At this point, I've gotten heritage armor on a Lightforged Draenei, Void Elf, Nightborne, Kul Tiran, Dark Iron Dwarf, Highmountain Tauren, and now Vulpera (the latter has an annoyingly unexpected delay - rather than getting it in the little Vulpera section in Orgrimmar, you have to go to Vol'dun, which means that, barring a friendly Mage to portal you there, you have to do the entire BFA starting quests to get to Zandalar, which is a little annoying if you wanted to hold off on them until you, you know, had your heritage armor.)
The thing is, as someone who has now played this game for nearly 14 years, I don't lack for alts (see name of blog). Most of my main characters date back to 2006 - I've been playing my Paladin, Shaman, Rogue, and Warlock since vanilla, my Priest since Burning Crusade, and my Death Knight since early in the morning after getting back from Best Buy with my copy of Wrath of the Lich King, back when you actually had to install the game from CD-ROMS.
The Allied Races are cool, and a lot of them have a ton of story potential for the future (the Vulpera, while very cute, are by far the thinnest playable race in terms of lore, and that includes Void Elves.) The thing is, the vast majority of these alts are very unlikely to become characters I play prominently.
Of all my allied race alts, the only one that has become its "class leader" (essentially the one that I play when I want to play that class) is my Kul Tiran Druid, and frankly, the only reason I felt ok with retiring my Night Elf Druid (which was, I think, the third character I ever made in 2006) is that I've never really been that into Druids as a class (yes, I know they can do everything, but I generally just don't like the way they do those everythings.)
Fun story about that Night Elf Druid: it's the only character for whom I've paid to have its name changed. When made it, I was taking an Irish Gaelic class in college and decided it'd be clever to throw in some Irish words for character names. While my Shaman, Tarbhad, has the Irish word for "bull" (Tarbh, pronounced, if I recall correctly, "Tar-roo") the Druid was just the Irish word for river, Abhainn (pronounced Ah-wen). When I joined a guild that was actually doing stuff, I changed it to Selarion so that people might be able to actually pronounce it. The only other character I have whose name changed was my Priest, whom I transferred along with my other Horde characters to another server in Cataclysm to make room for some other alts (if only they'd had the current lack of limits on characters-per-server they do now!) Originally named "Eclesius," I changed it to the less on-the-nose "Etharian" when that name was already taken on that server.

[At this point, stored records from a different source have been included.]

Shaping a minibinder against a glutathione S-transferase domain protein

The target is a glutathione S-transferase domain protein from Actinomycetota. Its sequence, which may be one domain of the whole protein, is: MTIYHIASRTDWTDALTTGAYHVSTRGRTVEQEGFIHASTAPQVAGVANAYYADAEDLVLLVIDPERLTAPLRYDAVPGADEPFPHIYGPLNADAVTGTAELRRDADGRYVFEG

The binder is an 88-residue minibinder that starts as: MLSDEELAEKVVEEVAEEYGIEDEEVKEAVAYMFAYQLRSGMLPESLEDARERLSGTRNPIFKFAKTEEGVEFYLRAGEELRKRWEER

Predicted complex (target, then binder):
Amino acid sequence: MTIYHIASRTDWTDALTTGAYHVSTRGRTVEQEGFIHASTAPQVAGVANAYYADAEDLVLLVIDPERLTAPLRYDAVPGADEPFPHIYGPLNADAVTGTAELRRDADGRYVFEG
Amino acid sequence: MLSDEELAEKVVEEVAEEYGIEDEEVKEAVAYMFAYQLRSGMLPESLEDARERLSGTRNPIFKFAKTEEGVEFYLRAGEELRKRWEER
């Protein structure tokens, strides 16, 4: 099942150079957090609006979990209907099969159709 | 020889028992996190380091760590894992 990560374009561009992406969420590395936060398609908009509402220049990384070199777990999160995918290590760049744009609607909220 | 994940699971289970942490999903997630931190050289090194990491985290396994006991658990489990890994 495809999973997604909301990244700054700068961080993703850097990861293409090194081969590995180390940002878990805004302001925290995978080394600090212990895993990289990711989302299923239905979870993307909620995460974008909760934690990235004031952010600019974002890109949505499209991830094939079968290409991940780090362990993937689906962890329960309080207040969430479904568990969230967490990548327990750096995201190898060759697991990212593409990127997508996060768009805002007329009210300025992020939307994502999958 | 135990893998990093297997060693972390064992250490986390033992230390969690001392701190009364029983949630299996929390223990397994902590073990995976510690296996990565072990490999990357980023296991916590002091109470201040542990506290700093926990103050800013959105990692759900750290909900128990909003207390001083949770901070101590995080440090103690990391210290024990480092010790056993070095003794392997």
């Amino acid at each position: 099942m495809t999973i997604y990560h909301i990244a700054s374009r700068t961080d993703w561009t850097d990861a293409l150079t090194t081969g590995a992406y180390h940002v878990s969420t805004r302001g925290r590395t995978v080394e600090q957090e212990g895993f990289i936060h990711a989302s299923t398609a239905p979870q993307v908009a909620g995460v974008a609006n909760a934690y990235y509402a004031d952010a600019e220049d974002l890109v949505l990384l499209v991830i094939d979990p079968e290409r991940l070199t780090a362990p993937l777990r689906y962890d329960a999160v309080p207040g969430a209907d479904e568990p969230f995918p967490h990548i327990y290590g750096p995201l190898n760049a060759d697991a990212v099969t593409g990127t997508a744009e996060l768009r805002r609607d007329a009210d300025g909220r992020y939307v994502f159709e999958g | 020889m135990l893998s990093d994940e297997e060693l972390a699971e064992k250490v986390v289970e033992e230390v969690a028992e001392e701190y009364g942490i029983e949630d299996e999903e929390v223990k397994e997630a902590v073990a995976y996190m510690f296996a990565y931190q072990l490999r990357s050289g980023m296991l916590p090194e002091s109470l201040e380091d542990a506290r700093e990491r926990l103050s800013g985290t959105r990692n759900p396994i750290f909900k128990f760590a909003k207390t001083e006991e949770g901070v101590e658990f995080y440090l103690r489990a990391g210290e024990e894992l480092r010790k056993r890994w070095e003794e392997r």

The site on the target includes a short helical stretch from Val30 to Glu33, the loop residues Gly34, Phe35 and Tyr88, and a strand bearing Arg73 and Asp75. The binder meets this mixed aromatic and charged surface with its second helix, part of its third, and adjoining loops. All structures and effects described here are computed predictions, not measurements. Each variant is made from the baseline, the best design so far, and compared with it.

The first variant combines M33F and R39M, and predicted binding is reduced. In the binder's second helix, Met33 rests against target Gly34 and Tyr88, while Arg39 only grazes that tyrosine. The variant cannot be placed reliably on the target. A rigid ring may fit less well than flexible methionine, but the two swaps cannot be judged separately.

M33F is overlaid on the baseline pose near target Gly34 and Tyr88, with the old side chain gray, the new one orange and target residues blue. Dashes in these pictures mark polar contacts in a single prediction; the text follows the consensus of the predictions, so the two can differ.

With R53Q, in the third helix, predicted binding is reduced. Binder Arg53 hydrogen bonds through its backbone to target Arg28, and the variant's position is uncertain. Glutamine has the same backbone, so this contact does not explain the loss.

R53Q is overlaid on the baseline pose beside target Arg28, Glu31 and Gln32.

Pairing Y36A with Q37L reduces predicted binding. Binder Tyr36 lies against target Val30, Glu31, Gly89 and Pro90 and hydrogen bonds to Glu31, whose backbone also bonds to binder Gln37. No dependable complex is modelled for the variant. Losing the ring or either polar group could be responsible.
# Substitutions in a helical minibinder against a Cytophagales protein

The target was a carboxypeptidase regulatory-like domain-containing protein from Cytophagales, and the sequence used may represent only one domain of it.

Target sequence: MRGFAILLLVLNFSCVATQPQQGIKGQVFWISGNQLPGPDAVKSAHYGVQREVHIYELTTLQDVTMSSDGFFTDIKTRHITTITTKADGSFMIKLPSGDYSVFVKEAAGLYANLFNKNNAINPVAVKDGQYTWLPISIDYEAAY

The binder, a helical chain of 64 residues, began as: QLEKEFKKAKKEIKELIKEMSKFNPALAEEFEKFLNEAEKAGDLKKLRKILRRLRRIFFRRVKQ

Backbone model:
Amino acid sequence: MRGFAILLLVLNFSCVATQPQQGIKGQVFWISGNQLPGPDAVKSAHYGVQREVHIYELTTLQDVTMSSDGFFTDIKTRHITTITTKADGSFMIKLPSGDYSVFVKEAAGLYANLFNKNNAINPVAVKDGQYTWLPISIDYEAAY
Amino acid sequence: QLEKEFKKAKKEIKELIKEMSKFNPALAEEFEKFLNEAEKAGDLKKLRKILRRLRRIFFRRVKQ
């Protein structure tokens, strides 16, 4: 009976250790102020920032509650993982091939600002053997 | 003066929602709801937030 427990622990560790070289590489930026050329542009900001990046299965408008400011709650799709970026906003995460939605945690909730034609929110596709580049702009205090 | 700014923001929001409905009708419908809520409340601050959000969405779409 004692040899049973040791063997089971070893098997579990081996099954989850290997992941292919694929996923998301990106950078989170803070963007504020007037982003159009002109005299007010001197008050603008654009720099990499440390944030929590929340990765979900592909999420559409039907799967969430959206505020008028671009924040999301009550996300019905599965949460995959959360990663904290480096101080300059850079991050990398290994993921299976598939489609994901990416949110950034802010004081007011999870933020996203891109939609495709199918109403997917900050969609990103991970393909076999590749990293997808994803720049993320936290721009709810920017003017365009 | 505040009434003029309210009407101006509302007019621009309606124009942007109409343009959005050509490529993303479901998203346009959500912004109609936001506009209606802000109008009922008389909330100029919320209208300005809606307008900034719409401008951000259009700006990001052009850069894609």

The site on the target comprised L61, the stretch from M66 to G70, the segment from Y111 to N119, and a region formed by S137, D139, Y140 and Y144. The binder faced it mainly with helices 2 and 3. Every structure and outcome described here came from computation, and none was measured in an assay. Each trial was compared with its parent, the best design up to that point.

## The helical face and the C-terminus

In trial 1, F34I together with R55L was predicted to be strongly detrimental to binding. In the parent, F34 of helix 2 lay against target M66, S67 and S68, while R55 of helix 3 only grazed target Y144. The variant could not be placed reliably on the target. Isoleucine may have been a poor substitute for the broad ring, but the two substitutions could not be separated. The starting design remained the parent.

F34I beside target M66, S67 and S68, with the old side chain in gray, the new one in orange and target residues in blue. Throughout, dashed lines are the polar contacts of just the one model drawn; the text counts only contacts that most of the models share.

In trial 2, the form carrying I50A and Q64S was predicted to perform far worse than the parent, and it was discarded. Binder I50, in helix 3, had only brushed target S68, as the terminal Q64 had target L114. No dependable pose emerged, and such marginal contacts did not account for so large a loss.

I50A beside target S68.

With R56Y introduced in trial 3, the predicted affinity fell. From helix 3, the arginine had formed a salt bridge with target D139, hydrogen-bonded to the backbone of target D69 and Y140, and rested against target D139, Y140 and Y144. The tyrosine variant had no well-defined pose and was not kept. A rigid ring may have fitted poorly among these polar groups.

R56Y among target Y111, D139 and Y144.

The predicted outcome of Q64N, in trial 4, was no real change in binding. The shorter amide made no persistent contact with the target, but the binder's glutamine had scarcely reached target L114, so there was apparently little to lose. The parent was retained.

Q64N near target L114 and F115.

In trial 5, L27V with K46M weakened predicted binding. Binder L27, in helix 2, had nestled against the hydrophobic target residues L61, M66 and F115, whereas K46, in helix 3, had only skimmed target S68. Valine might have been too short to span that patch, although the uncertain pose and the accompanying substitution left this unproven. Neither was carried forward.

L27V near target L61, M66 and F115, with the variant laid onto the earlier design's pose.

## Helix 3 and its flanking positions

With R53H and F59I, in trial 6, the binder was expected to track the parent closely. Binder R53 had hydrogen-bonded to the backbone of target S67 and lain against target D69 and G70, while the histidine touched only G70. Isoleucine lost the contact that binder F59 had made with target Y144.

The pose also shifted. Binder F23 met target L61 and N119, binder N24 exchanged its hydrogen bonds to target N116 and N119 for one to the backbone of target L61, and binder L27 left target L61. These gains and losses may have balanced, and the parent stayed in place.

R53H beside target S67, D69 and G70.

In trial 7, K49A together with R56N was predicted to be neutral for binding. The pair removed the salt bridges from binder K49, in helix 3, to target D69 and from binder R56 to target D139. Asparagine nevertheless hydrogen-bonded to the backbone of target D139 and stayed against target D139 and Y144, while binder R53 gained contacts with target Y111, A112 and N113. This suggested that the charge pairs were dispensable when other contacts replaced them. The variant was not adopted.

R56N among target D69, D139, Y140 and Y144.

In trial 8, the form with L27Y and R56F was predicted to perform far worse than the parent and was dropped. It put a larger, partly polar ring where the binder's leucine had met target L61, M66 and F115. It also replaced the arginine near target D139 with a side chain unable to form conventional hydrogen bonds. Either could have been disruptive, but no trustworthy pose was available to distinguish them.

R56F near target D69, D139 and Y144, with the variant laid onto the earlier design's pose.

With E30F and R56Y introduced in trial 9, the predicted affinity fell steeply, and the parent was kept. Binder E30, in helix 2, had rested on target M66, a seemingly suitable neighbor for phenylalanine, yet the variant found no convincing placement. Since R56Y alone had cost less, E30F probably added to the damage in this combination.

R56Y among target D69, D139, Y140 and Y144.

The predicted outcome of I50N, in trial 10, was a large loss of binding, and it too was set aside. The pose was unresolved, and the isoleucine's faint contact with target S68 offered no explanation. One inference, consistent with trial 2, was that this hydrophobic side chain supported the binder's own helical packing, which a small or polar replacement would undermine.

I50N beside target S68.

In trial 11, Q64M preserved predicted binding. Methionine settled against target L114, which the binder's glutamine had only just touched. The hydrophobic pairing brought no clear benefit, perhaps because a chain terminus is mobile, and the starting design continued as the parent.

Anyway, playing with the XP buff (which, to be fair, will feel like nothing compared to the way Shadowlands is going to speed up leveling) I've been working on allied races, trying to unlock their heritage armor.
But it's a sort of ephemeral reward. Most of these alts - the Highmountain Warrior, the Nightborne Hunter - are destined to just sit there at 110. Even the allied races I really like - the Lightforged and the Void Elves, for example, are still secondary characters. There's no way that I'd retire my Human Paladin, whom I created in 2006, was my first Alliance character, and has been my main since 2008, even if the Lightforged guy has an awesome beard (that is, tragically, hidden by his heritage armor helmet.)
I've grown attached to these characters over more than a decade, and even if I briefly considered changing my Death Knight to Lightforged as a "canonical" development of his story, it would just be so weird for him to suddenly have a different voice.
I'm all for the broader diversity of options in playable races, and their presence gives the creative team tons of future story potential. I'm not complaining about their existence, just lamenting that, with few exceptions, I'm not going to be playing them all that much.